== HOW TO COMPLETE THIS TASK ==
Quote the records below word for word, please, from the very first line through the one that contains "The two are", and nothing beyond it.

== EXERCISE MATERIALS ==
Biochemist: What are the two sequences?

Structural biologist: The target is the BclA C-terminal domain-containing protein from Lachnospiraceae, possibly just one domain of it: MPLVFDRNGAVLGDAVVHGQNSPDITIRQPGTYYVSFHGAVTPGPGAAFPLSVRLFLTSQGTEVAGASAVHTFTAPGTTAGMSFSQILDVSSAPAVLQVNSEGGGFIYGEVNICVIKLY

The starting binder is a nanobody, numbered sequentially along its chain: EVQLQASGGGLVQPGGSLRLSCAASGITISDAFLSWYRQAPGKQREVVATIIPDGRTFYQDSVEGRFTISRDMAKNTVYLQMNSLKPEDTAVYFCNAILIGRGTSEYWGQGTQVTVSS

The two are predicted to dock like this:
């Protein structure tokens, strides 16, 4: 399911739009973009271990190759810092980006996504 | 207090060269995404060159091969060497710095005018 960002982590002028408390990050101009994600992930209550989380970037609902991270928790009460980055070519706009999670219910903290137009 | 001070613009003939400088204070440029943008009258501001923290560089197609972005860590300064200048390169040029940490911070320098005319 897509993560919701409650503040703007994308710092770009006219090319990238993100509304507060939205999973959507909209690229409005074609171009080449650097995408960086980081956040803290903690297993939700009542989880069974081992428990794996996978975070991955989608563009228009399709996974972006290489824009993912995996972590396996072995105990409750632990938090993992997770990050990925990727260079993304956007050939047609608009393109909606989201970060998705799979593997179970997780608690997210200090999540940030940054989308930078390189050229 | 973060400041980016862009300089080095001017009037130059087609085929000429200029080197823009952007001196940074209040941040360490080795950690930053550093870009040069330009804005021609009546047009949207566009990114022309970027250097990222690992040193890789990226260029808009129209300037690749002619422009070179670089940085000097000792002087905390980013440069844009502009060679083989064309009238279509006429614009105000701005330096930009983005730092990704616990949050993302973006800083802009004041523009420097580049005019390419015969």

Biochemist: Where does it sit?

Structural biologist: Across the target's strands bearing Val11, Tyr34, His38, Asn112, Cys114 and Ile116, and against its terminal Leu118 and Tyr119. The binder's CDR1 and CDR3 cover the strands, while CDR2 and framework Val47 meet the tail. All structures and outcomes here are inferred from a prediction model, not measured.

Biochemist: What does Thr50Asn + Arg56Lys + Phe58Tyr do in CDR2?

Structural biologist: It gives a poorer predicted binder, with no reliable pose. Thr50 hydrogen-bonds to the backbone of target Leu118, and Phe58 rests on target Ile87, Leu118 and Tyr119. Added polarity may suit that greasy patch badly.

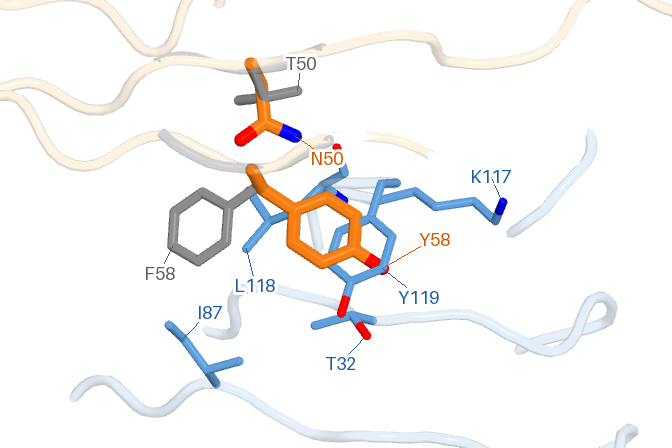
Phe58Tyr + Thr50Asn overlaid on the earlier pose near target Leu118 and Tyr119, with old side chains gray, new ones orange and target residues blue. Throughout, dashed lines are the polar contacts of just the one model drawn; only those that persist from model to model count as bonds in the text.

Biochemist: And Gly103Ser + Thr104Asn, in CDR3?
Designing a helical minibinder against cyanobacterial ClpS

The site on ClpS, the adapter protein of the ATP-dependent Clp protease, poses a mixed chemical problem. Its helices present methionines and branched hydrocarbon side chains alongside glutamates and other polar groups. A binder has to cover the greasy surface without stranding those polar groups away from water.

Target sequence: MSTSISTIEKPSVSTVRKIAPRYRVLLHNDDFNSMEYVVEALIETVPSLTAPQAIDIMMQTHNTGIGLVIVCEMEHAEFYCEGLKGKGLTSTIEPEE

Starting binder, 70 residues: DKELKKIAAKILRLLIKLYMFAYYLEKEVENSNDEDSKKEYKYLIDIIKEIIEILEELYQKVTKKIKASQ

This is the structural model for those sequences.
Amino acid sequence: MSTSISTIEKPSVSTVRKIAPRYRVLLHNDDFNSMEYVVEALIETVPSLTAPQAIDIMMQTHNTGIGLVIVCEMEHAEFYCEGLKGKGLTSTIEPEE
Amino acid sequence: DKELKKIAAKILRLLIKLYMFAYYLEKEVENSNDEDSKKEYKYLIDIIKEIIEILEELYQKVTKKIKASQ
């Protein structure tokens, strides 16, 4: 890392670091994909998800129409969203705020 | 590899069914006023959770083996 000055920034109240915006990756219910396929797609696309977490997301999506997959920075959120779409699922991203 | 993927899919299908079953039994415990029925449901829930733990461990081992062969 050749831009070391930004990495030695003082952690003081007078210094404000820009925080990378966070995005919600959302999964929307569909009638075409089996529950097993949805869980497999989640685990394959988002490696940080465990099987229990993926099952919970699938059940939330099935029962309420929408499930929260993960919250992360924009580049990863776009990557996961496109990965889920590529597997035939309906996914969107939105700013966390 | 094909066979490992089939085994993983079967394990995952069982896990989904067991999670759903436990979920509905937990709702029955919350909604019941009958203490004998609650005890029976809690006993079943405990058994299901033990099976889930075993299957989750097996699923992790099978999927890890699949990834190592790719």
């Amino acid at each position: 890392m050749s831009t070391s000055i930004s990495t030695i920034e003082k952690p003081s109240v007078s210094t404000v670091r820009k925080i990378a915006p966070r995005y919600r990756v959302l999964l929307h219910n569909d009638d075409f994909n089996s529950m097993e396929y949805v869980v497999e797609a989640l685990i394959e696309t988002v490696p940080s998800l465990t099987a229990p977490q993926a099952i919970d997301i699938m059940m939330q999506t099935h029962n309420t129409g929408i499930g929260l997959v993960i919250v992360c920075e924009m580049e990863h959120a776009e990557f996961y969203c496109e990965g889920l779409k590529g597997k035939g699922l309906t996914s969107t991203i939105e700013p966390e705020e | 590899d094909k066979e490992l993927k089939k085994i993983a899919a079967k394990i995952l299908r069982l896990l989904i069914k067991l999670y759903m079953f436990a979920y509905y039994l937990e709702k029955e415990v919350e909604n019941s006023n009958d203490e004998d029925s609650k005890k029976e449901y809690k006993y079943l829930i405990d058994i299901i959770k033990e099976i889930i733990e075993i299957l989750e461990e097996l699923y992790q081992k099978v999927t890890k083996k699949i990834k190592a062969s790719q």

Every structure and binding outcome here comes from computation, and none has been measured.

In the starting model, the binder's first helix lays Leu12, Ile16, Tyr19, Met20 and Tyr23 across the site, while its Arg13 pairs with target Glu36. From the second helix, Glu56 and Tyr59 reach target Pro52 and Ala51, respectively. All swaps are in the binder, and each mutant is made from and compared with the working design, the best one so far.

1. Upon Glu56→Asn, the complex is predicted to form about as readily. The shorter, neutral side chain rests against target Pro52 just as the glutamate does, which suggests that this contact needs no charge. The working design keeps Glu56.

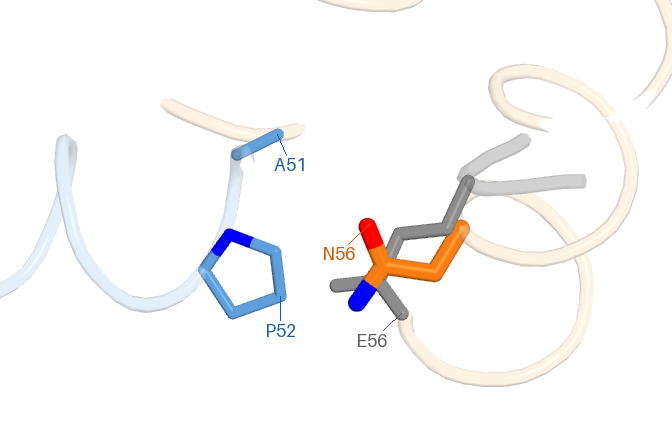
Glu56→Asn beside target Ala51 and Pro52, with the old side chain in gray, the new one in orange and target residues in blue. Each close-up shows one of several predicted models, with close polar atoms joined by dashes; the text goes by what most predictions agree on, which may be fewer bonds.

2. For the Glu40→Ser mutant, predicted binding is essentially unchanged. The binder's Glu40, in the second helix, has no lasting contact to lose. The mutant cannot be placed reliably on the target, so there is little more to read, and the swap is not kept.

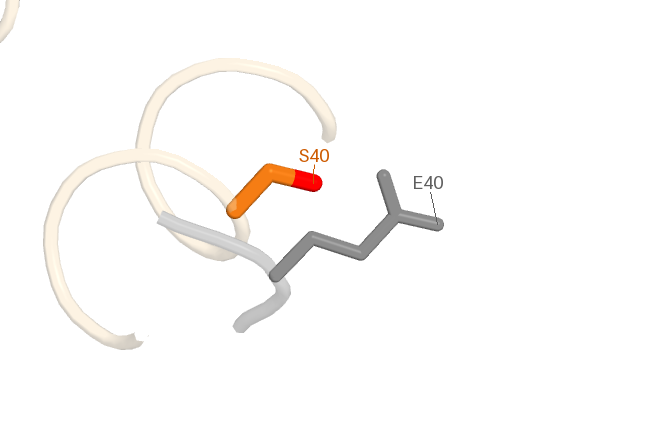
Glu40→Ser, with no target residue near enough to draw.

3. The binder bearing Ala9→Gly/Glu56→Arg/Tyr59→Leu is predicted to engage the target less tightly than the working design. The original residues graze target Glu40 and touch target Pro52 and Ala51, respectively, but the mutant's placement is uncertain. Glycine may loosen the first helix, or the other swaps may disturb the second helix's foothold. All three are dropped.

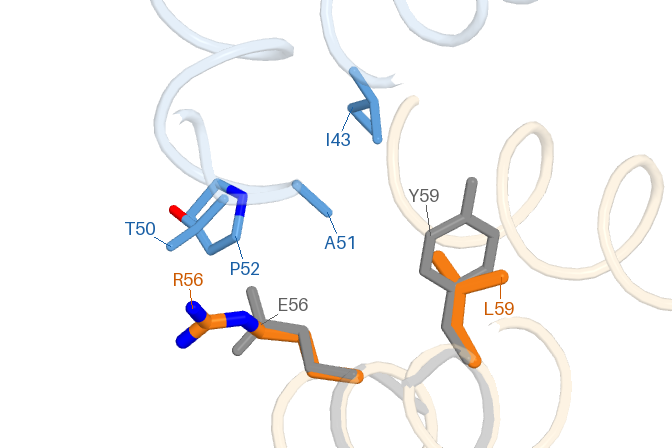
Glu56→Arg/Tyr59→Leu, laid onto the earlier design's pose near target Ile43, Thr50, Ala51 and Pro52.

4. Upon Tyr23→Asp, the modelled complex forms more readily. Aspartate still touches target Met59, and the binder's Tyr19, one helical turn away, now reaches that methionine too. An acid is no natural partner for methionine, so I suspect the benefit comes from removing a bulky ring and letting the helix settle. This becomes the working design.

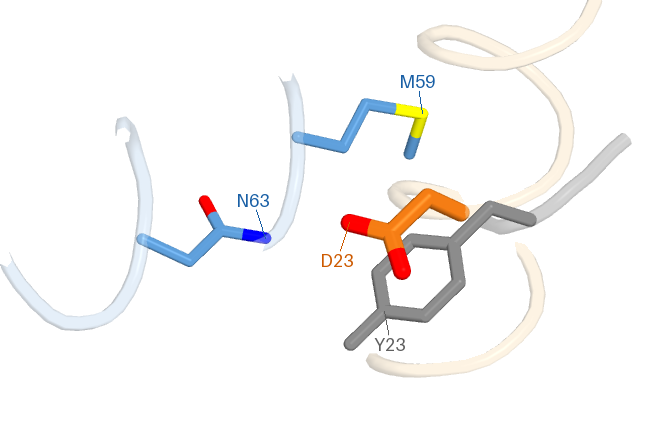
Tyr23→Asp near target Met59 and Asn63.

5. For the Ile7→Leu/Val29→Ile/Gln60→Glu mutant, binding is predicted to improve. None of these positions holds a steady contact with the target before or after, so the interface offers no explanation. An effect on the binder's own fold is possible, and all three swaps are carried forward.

== EXERCISE RESPONSE ==
Biochemist: What are the two sequences?

Structural biologist: The target is the BclA C-terminal domain-containing protein from Lachnospiraceae, possibly just one domain of it: MPLVFDRNGAVLGDAVVHGQNSPDITIRQPGTYYVSFHGAVTPGPGAAFPLSVRLFLTSQGTEVAGASAVHTFTAPGTTAGMSFSQILDVSSAPAVLQVNSEGGGFIYGEVNICVIKLY

The starting binder is a nanobody, numbered sequentially along its chain: EVQLQASGGGLVQPGGSLRLSCAASGITISDAFLSWYRQAPGKQREVVATIIPDGRTFYQDSVEGRFTISRDMAKNTVYLQMNSLKPEDTAVYFCNAILIGRGTSEYWGQGTQVTVSS

The two are predicted to dock like this:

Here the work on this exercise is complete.